> SUPPLIED DATA
== Segment start ==
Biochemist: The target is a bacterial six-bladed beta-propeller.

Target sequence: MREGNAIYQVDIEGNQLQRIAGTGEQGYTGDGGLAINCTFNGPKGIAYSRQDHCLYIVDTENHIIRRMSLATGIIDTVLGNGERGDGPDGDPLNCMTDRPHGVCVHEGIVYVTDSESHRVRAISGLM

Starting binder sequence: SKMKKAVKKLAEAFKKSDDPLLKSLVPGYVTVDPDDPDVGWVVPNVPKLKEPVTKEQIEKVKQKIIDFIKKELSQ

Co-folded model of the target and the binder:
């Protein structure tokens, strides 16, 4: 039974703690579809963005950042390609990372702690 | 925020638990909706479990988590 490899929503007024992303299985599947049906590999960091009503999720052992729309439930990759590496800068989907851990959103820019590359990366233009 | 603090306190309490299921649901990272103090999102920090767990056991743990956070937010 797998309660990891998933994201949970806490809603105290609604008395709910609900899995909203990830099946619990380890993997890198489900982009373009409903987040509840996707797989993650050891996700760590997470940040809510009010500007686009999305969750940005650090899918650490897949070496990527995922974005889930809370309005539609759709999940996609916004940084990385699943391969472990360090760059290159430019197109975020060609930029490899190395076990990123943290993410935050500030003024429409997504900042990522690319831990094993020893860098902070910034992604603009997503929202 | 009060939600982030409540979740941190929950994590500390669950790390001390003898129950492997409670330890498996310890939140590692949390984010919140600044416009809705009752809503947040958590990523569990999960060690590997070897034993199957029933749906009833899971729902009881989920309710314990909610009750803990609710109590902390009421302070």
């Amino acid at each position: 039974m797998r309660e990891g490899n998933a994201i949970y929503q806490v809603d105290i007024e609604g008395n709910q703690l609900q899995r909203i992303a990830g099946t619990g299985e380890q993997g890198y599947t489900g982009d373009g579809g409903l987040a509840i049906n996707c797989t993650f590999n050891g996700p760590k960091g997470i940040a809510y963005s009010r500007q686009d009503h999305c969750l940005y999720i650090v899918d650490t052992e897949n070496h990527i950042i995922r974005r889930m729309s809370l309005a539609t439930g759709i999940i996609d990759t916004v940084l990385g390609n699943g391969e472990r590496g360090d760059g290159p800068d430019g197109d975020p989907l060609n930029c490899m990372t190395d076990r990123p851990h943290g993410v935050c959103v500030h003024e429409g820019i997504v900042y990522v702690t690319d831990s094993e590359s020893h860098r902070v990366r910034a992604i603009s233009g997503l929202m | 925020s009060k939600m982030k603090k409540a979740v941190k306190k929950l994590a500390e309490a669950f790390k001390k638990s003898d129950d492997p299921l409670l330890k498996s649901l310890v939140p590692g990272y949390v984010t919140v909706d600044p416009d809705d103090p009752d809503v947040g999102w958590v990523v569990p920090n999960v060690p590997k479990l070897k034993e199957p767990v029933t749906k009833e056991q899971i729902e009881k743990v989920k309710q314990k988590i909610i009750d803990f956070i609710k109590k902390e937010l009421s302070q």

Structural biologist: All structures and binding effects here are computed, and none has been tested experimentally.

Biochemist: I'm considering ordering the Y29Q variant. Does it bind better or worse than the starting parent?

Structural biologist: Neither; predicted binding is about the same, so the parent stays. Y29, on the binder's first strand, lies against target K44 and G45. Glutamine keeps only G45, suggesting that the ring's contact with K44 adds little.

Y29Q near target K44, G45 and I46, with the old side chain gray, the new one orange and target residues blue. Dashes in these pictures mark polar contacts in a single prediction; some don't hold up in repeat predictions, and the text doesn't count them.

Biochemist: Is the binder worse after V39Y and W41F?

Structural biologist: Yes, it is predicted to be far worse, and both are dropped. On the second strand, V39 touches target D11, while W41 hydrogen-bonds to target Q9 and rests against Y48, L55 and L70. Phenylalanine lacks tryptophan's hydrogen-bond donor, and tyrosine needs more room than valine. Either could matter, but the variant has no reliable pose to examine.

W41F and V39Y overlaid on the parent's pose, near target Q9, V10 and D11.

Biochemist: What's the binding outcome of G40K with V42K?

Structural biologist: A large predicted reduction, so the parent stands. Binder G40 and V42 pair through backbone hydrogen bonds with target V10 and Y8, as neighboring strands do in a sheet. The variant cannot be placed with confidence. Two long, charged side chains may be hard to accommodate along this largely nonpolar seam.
== Segment end ==
> ACTION ITEM
Please transcribe the records exactly from their first line through the line holding "Co-folded model of", and leave out all others.

> TASK ANSWER
Biochemist: The target is a bacterial six-bladed beta-propeller.

Target sequence: MREGNAIYQVDIEGNQLQRIAGTGEQGYTGDGGLAINCTFNGPKGIAYSRQDHCLYIVDTENHIIRRMSLATGIIDTVLGNGERGDGPDGDPLNCMTDRPHGVCVHEGIVYVTDSESHRVRAISGLM

Starting binder sequence: SKMKKAVKKLAEAFKKSDDPLLKSLVPGYVTVDPDDPDVGWVVPNVPKLKEPVTKEQIEKVKQKIIDFIKKELSQ

Co-folded model of the target and the binder:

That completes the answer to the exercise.